Ce n’est pas le moindre des paradoxes, en effet, que la révolution iranienne et l’islamisme radical soient deux phénomènes puisant directement leur idéologie dans les cours universitaires et les auteurs post-modernes, tout en se voulant une « rupture » avec la culture de l’époque de l’impérialisme.

Là est la difficulté de la bourgeoisie décadente, produisant à la fois une vision « post-moderne » et une « révolte contre le monde moderne » : l’islamiste radical et le bourgeois bohème hipster et queer sont deux faces de la même pièce.

La bourgeoisie française a joué un rôle historique dans ce processus.
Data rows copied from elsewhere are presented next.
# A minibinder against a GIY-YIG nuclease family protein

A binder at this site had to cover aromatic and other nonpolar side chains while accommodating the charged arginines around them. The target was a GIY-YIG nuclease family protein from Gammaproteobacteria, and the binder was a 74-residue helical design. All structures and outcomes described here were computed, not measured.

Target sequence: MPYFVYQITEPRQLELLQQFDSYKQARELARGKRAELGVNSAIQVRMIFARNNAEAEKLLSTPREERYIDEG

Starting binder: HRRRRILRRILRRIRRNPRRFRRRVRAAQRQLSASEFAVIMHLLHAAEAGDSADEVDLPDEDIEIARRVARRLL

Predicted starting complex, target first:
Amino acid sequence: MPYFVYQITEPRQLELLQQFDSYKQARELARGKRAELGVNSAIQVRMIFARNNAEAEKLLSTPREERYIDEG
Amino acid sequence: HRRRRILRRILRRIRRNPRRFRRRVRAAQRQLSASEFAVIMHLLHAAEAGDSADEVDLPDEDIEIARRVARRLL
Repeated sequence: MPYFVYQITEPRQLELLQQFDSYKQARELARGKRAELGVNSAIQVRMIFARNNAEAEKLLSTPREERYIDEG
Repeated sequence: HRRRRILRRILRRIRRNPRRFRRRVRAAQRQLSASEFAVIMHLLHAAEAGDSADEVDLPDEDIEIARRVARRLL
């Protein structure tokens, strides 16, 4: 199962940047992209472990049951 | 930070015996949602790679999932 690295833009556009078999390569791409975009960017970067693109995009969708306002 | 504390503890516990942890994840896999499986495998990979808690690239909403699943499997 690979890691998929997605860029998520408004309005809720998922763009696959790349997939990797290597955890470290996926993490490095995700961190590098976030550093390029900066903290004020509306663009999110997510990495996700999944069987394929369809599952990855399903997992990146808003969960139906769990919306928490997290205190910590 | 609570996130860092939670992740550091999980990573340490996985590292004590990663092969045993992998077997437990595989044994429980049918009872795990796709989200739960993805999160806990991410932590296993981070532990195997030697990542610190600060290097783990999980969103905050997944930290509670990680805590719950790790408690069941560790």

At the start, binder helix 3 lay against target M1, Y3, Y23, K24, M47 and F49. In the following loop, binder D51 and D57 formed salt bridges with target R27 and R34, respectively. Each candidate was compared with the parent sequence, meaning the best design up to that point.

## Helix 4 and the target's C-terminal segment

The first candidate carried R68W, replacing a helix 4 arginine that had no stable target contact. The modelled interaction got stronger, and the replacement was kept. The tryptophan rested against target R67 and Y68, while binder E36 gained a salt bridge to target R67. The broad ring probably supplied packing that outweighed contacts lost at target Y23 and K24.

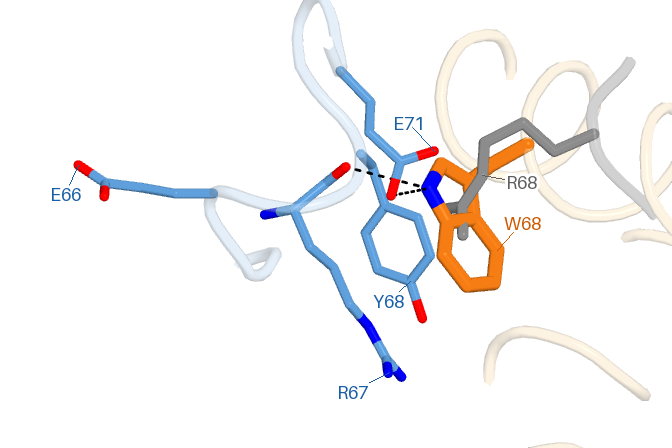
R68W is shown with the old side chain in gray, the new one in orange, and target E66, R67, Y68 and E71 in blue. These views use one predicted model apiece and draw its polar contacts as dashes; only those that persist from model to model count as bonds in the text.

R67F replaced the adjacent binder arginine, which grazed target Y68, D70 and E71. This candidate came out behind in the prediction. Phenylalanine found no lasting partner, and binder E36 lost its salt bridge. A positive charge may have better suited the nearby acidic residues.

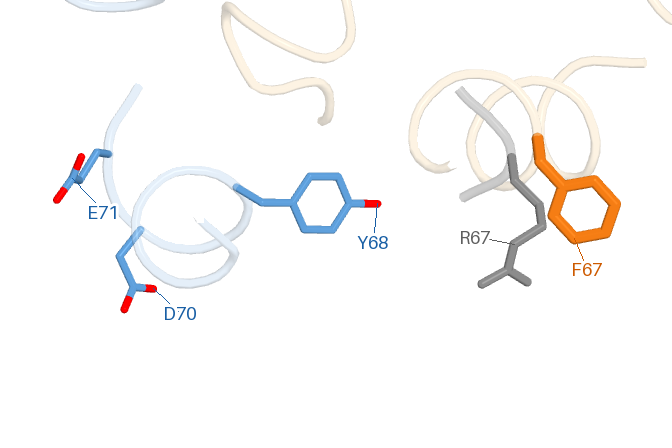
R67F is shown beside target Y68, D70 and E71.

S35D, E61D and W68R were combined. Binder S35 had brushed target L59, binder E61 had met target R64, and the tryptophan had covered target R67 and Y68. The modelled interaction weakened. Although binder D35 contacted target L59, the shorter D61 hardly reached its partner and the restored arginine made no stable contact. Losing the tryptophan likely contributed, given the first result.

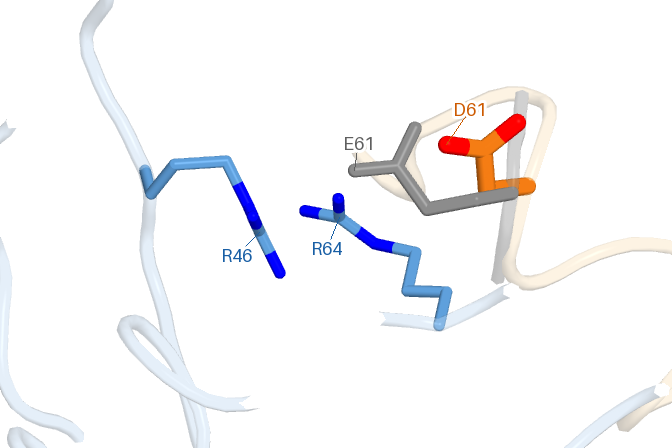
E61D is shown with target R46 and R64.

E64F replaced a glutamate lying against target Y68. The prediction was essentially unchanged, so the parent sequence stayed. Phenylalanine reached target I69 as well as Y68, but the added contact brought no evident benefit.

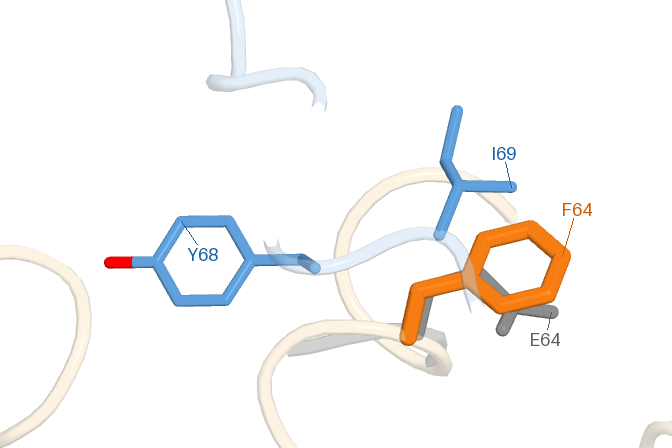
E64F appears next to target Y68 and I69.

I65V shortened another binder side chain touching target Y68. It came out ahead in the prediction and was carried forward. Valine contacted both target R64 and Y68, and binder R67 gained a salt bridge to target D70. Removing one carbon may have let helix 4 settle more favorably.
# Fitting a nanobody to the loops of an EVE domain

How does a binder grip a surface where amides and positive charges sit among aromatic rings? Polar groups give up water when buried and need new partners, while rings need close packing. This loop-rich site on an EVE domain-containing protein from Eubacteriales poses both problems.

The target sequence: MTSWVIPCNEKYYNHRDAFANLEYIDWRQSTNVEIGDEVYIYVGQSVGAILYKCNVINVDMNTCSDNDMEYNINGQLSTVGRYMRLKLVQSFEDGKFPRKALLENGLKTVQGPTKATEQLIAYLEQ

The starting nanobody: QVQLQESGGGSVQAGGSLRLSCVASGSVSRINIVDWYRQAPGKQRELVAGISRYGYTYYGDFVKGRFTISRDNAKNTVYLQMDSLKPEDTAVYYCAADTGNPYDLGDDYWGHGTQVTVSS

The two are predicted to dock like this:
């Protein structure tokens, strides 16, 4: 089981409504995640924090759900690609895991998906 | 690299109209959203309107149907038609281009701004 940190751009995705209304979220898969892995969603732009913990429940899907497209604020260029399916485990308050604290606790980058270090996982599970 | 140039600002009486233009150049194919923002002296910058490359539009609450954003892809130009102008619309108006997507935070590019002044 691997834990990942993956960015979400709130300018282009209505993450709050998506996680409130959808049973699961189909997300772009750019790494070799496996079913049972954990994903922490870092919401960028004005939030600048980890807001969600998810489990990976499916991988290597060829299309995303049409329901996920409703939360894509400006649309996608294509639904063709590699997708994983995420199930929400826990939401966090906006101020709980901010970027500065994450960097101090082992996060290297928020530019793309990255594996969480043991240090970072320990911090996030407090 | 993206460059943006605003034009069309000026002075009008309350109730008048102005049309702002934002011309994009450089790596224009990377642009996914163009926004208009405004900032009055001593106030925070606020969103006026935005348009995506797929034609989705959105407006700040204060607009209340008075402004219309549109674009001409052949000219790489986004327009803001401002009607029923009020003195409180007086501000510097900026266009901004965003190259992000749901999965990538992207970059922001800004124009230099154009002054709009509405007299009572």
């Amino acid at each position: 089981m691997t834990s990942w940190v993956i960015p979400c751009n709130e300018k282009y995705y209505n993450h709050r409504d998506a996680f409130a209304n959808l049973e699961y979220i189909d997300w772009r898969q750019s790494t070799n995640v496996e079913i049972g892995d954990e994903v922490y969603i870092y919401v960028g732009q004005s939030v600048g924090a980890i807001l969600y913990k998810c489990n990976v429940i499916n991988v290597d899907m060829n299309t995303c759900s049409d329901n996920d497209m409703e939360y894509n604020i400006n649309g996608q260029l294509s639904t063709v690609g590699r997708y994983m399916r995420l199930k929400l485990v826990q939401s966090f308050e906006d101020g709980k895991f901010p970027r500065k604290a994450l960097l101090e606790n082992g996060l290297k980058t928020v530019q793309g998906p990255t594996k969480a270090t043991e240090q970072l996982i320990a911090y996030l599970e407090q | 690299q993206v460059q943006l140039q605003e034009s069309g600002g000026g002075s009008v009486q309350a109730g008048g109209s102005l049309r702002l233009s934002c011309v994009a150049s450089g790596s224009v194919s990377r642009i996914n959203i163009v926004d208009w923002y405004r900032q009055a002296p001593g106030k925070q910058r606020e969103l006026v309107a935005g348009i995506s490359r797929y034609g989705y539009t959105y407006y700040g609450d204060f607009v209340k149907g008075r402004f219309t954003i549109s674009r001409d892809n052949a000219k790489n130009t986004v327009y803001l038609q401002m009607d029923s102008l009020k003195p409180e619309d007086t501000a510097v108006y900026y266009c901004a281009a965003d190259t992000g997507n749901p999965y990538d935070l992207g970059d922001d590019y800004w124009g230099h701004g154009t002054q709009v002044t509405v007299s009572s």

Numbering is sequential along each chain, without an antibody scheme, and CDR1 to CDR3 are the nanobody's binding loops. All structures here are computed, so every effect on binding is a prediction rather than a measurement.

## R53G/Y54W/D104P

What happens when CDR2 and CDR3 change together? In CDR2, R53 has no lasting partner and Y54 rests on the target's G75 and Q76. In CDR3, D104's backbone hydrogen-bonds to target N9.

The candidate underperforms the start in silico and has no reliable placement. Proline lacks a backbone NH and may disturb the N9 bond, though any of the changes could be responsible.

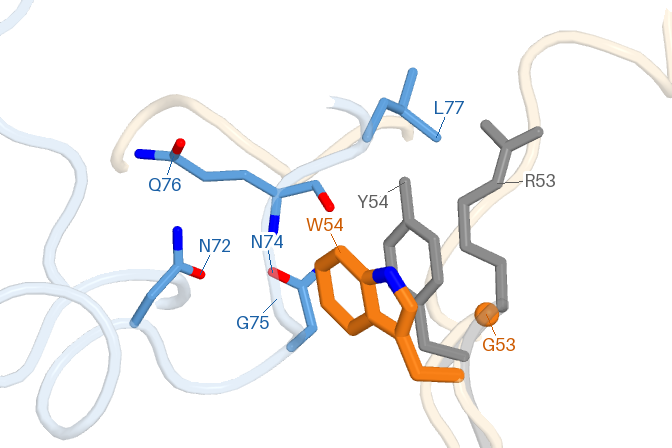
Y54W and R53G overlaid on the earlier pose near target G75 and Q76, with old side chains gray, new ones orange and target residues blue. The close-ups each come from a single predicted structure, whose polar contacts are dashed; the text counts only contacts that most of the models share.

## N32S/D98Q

Elle est même au cœur du processus intellectuel ayant réalisé la pensée post-moderne. C’est la France qui a produit des figures clefs comme Samuel Beckett, Jacques Derrida, Michel Foucault, figures clefs du « post-modernisme » et, à ce titre, adulés dans les facultés américaines.

A ce titre, Michel Foucault a parfaitement raison de dire qu’il y a toute une histoire de la pensée anti-matérialiste dialectique qui puise dans les années 1950, histoire dont il fait partie lui-même :

J’ai lu récemment dans des journaux que les intellectuels français ont cessé d’être marxistes à partir de 1975, et à cause de Soljenitsyne. Il y a de quoi éclater de rire. Beckett, En attendant Godot [1953], c’est quand ?

Les premiers articles de Barthes, sur les Mythologies [1957], c’est quand ? Les concerts du Domaine musical [de Pierre Boulez organisant des concerts de « musique nouvelle », 1954], c’est quand ? Lévi-Strauss [auteur de Tristes tropiques, 1955], c’est quand ? Et [Philippe] Ariès [traditionaliste fasciste historien des mentalités des années 1960] ?

Il y a eu, disons de 1950 à 1960, toute une série d’événements majeurs, qui ont formé une planète culturelle, esthétique, scientifique et artistique d’un tout autre type que ce qui avait pu être élaboré ou légué par le marxisme et la phénoménologie.

(entretien avec A. Farge et les journalistes du Matin F. Dumont et J.-P. Iommi-Amunategui, Le Matin, 21 février 1984)

Réfuter l’idéologie de l’existentialisme et de la phénoménologie, de l’art contemporain et de la « révolte contre le monde moderne », est un devoir en défense du matérialisme dialectique.